Taylorlani is one of my best friends, and we’ve often spoken about concepts for portraits I might take of her. Their grungy, emo, all-black aesthetic is seemingly at odds with her pronounced love of pink. The first time we met, I thought “it would be so funny and beautiful to put you in the middle of a field of sunflowers”. Think Wednesday Addams in a sparkly pink jumping castle. But it makes sense. Pink often indicates a point of contrast where none should necessarily exist. Pink is not the opposite of black, they’re actually rather similar in terms of cultural capital, being used to advance protest and speak out on adversity.

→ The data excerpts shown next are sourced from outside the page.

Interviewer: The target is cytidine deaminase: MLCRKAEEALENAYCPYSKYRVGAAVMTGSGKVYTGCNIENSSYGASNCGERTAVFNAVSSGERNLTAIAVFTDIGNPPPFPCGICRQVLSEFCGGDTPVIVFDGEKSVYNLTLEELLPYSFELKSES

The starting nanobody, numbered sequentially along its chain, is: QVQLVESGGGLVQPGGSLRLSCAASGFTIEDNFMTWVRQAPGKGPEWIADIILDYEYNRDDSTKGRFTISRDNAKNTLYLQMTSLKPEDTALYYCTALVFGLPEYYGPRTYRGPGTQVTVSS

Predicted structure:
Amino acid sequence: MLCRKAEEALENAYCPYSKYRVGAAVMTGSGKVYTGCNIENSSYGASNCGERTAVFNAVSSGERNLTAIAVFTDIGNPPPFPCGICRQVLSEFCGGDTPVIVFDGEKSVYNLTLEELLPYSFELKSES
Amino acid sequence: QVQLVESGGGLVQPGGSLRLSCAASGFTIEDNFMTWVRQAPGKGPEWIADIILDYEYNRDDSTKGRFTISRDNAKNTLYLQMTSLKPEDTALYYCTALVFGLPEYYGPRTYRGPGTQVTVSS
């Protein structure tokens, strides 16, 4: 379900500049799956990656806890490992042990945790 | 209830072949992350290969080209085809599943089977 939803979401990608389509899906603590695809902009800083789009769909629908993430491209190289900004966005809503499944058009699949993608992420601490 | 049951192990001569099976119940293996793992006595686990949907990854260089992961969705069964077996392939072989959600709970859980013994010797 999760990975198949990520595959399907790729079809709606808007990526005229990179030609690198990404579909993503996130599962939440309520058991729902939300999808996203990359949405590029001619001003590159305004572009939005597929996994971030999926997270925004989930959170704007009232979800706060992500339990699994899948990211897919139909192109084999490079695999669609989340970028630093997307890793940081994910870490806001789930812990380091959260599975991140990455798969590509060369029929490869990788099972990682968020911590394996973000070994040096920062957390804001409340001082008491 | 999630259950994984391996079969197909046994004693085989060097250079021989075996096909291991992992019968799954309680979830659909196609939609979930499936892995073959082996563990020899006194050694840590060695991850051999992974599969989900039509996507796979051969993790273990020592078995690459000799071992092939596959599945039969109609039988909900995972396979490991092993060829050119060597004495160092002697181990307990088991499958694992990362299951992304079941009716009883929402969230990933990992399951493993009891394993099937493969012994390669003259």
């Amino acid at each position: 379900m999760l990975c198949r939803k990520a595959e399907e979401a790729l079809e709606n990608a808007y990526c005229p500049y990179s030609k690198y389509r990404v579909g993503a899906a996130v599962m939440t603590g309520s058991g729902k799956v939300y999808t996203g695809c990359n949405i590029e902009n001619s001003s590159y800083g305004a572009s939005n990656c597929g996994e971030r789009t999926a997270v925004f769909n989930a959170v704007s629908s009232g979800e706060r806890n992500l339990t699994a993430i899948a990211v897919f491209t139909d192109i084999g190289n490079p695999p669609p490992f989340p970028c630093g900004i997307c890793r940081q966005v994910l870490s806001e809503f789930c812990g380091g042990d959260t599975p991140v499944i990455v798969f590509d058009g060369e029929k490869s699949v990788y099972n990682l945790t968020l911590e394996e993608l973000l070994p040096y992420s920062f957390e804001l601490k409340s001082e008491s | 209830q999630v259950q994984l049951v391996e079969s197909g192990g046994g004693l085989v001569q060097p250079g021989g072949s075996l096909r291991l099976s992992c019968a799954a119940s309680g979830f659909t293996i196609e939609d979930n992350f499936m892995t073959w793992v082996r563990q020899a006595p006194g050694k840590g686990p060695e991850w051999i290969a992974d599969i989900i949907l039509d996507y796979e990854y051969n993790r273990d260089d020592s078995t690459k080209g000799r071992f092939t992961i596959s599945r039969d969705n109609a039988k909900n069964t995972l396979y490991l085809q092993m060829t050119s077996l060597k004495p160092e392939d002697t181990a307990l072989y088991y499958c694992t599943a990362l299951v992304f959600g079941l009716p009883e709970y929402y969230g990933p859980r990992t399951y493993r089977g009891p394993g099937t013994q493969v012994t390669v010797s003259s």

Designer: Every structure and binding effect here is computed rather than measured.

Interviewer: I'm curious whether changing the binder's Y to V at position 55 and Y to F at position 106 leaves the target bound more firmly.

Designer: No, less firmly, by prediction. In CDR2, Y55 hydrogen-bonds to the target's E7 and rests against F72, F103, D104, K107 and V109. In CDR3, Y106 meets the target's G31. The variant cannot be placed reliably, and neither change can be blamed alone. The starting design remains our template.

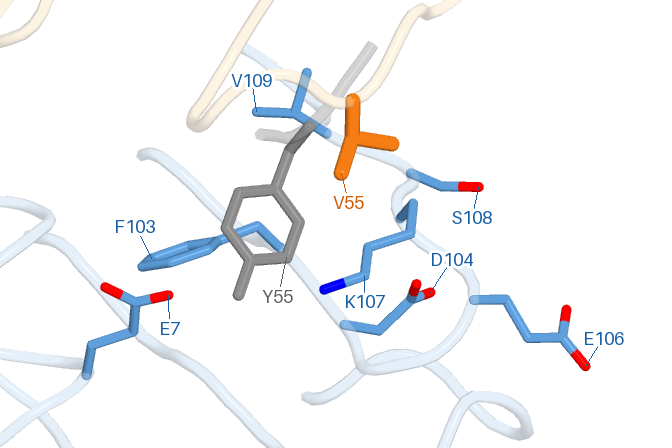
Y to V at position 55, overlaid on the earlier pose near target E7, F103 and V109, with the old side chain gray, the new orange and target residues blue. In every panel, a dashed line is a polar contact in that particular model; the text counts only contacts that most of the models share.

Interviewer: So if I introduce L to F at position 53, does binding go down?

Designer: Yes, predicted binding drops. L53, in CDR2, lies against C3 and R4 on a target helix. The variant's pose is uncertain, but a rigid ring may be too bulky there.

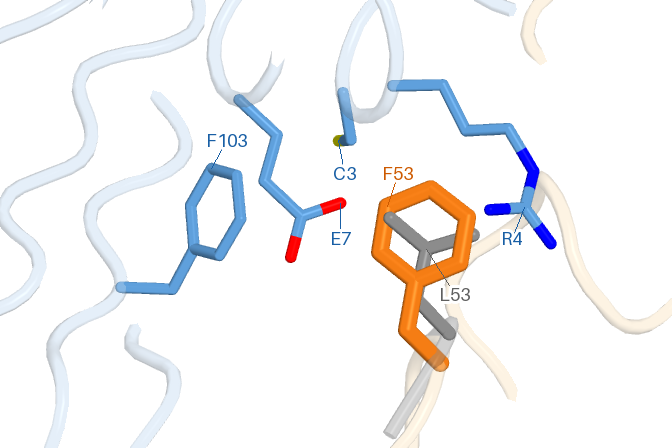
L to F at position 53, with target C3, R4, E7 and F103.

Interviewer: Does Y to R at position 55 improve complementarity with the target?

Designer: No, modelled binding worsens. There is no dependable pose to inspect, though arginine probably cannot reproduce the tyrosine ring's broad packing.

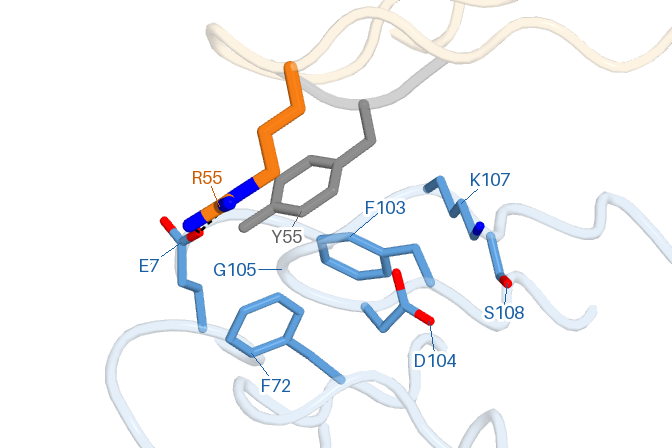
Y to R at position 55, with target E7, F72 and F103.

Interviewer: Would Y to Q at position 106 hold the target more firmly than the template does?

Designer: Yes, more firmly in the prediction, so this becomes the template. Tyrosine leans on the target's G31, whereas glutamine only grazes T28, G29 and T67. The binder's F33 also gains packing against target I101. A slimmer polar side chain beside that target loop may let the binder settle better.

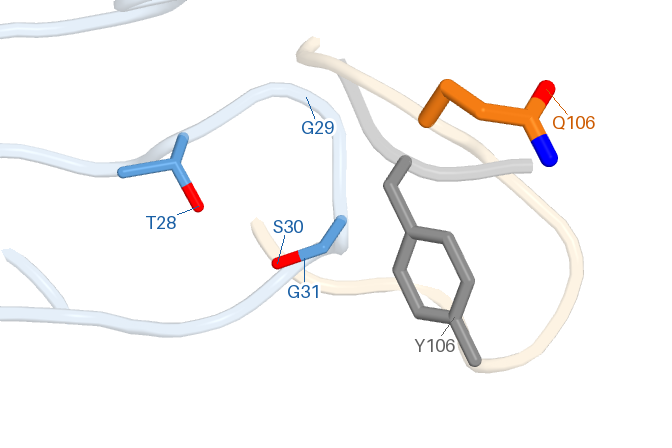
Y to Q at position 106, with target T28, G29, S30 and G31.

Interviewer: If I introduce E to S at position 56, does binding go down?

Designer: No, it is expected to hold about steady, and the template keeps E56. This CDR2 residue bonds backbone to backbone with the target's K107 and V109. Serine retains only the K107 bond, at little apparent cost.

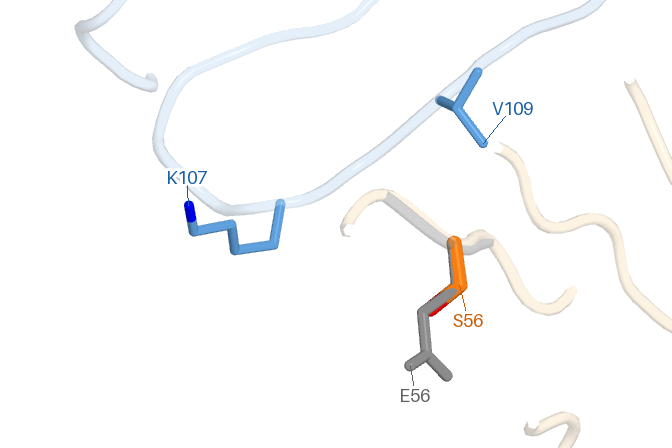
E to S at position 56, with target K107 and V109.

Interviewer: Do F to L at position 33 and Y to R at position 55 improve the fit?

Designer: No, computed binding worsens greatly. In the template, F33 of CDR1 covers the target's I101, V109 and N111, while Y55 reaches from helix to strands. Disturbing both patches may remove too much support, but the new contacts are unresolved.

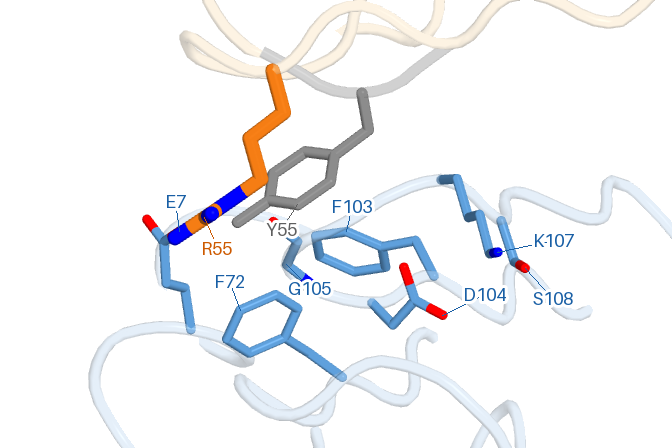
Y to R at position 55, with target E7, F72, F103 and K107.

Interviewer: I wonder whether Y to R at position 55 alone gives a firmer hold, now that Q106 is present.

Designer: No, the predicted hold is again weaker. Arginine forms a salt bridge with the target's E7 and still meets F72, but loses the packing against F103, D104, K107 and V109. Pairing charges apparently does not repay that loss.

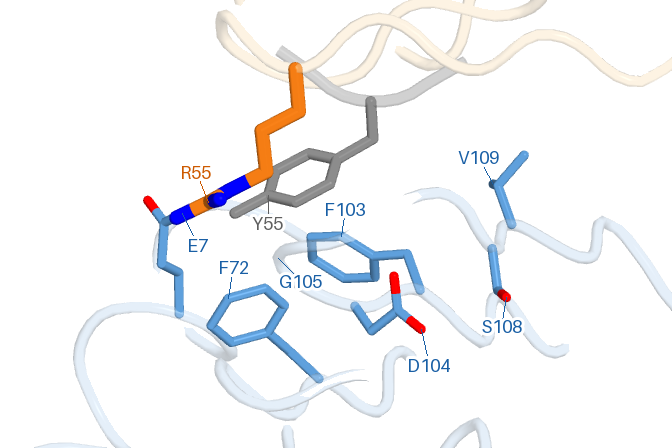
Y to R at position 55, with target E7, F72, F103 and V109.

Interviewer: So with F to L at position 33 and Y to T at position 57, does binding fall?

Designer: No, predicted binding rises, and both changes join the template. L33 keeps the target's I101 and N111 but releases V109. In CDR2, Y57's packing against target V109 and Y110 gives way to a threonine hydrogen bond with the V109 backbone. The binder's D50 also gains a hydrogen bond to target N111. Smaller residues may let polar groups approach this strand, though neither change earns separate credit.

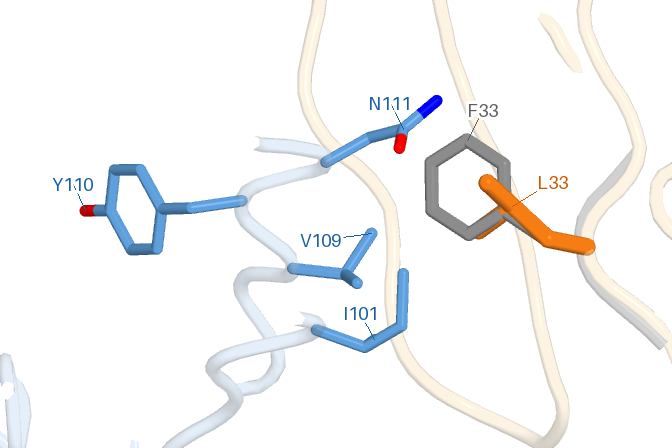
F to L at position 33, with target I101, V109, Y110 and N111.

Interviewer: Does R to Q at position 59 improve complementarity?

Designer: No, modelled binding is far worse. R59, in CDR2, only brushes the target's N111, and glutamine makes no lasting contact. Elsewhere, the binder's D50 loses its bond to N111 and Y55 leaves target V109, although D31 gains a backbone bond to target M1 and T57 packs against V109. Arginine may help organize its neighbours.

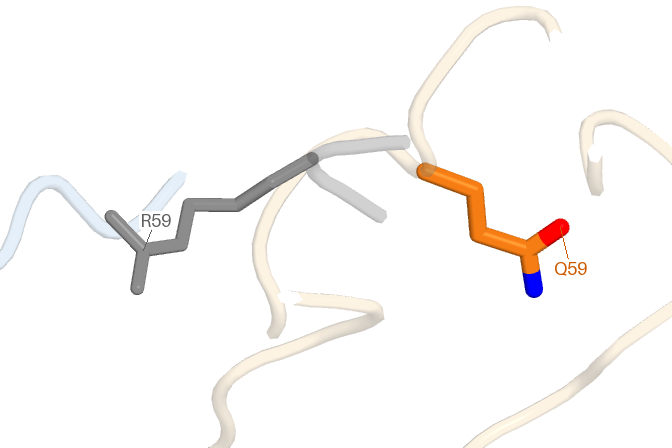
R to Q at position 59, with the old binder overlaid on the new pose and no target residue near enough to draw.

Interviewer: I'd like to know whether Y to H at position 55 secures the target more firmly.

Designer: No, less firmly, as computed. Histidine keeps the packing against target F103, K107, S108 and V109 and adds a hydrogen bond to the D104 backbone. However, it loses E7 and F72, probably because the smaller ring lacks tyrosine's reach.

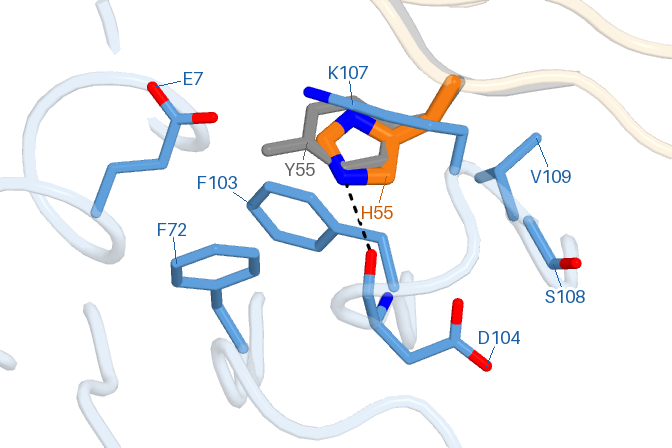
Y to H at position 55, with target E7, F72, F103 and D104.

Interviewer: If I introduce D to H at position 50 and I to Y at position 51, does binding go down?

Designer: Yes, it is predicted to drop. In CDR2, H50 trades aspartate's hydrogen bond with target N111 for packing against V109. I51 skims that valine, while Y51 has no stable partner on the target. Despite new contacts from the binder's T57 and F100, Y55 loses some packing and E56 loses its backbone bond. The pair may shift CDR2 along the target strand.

Pink has long been utilised as a point of protest for women and queer people. From Barbie dolls to pussy hats at the women’s marches, it has had a significance in everyone’s lives, the shaping of our identities and our relationship to that identity.
Pink has been a mark of luxury for a very long time. From Jackie Kennedy to Paris Hilton, there is an aspect of class and eloquence associated with the lighter shades. Although certain shades have been thought of as tacky and cheap. Pink is such a rich colour, if not only because each shade implies another set of political disposition.
Red is another colour that is widely antagonising – it represents passion, anger, sexuality, boldness and danger. There’s something to be said for pink as a watered-down red and how our treatment of both colours has reinforced archetypes of feminity – the Madonna-Whore complex and so on. If you take into account that red is just dark pink, it becomes really obvious that pink was at some stage hand selected from the colour wheel to represent a set of ideas in a way that blue, green or yellow aren’t.
Pink is a more divisive colour than most, simply because it represents ideas about identity and gender and carries the weight of its political implications. It is redefined and reimagined, individually and societally, over and over as attitudes toward identity and femininity grow and change. If I were to time travel 50 years in the future, the first thing I’d do is ask the nearest person if they like pink.